Are you related to denzel of brickleberry??

Haha his younger dumb brother i suppose.

Chungana na hao sana… Go for test kwanza akikubali… Good thing is, you can approach her directly… Usianze ati ooh twende dominoes ama sijui cinemax, mshow ivi… Actually memorize this:

After few kujuliana hali, kumshw ana shape poa and other pleasantries “btw kuna kitu inaniuma na leo itabidi nikushw tu but kama itakuudhi apologies in advance … Enyewe umenipunga na nashangaa kama itaweza”, “ndogo, nini itaweza?” She might ask.relax, take a minute, pandisha trao kwa tumbo then Sema, “we are both adults and we shouldn’t be asking as if we are aliens… Blah blah” (swahili dialect) … Then pause ajidai ameshtuka ukitegea response. Send kakitu kwa mpesa yangu juu atakushw kenye anataka bila kuwastiana time.

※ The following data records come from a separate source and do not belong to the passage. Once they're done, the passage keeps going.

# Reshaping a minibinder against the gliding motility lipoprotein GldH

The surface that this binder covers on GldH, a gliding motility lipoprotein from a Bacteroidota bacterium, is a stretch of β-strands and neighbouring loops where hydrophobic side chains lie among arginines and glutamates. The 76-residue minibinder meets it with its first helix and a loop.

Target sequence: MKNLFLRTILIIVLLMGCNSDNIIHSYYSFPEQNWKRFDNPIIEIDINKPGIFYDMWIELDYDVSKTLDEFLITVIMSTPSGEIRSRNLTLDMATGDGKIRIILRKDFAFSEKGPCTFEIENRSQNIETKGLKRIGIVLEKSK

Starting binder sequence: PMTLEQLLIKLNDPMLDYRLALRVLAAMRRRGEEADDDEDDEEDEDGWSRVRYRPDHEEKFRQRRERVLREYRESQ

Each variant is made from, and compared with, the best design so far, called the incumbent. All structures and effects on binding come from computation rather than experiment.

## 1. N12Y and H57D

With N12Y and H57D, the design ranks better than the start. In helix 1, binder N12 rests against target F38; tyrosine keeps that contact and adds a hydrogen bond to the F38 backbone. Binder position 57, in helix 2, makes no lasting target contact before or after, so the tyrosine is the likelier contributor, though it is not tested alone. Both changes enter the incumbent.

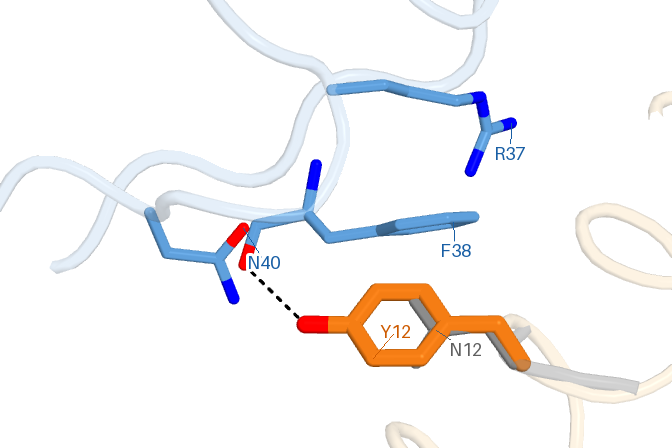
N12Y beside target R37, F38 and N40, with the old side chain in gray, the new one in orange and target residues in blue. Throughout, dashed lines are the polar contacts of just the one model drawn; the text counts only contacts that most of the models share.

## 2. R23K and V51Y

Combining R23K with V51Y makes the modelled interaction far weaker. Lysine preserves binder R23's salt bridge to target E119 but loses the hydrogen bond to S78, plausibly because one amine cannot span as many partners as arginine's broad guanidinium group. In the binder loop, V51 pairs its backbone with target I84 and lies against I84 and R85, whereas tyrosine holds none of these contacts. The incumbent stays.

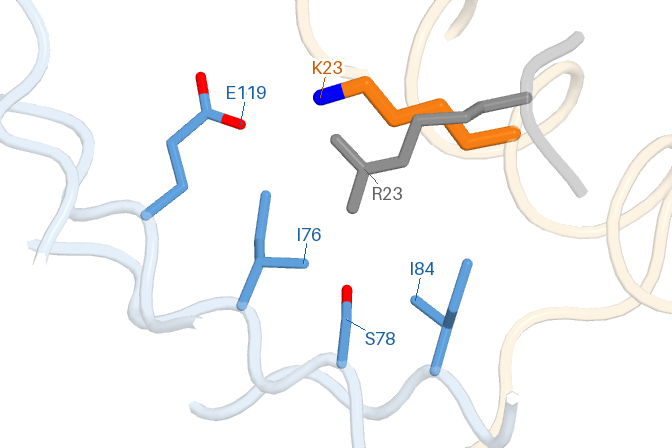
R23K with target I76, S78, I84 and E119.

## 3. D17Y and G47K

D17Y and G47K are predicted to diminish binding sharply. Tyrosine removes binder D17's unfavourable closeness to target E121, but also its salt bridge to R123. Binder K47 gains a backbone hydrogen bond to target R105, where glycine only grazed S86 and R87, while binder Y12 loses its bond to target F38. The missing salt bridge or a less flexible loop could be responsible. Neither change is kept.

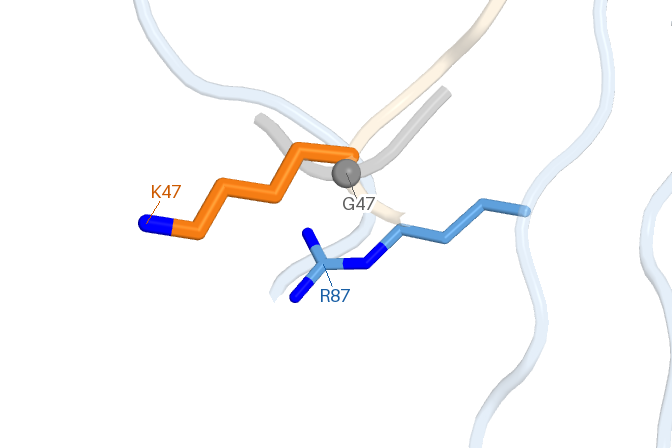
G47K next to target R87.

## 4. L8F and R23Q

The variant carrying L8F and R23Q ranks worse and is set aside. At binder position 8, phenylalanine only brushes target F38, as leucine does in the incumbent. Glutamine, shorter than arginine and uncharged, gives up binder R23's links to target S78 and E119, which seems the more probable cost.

Am poor when it comes to Box Office releases. Perhaps am the only guy never to have watched a single episode of Game of Thrones or Star Wars & all stuff of insignificant other…

Haha, your playbook has elements of smoke written all over it. But I’ll try sieve & scheme some of ur aforementioned approach.

I don’t need any " Ranger of the Park " Met Gala. Though deep down I wouldn’t mind being feted

She’s been there, seen that and done that. So don’t beat about the bush…tell her you want to see her bush, assuming she’s not mowed it.

Na wa oo. Abeg de talk talk about wanting the forbidden fruit would be so tiring. I de go straight to the point of asking for her ashawo without mincing words & sugarcoating.

NV, chukua kiti moja hapo.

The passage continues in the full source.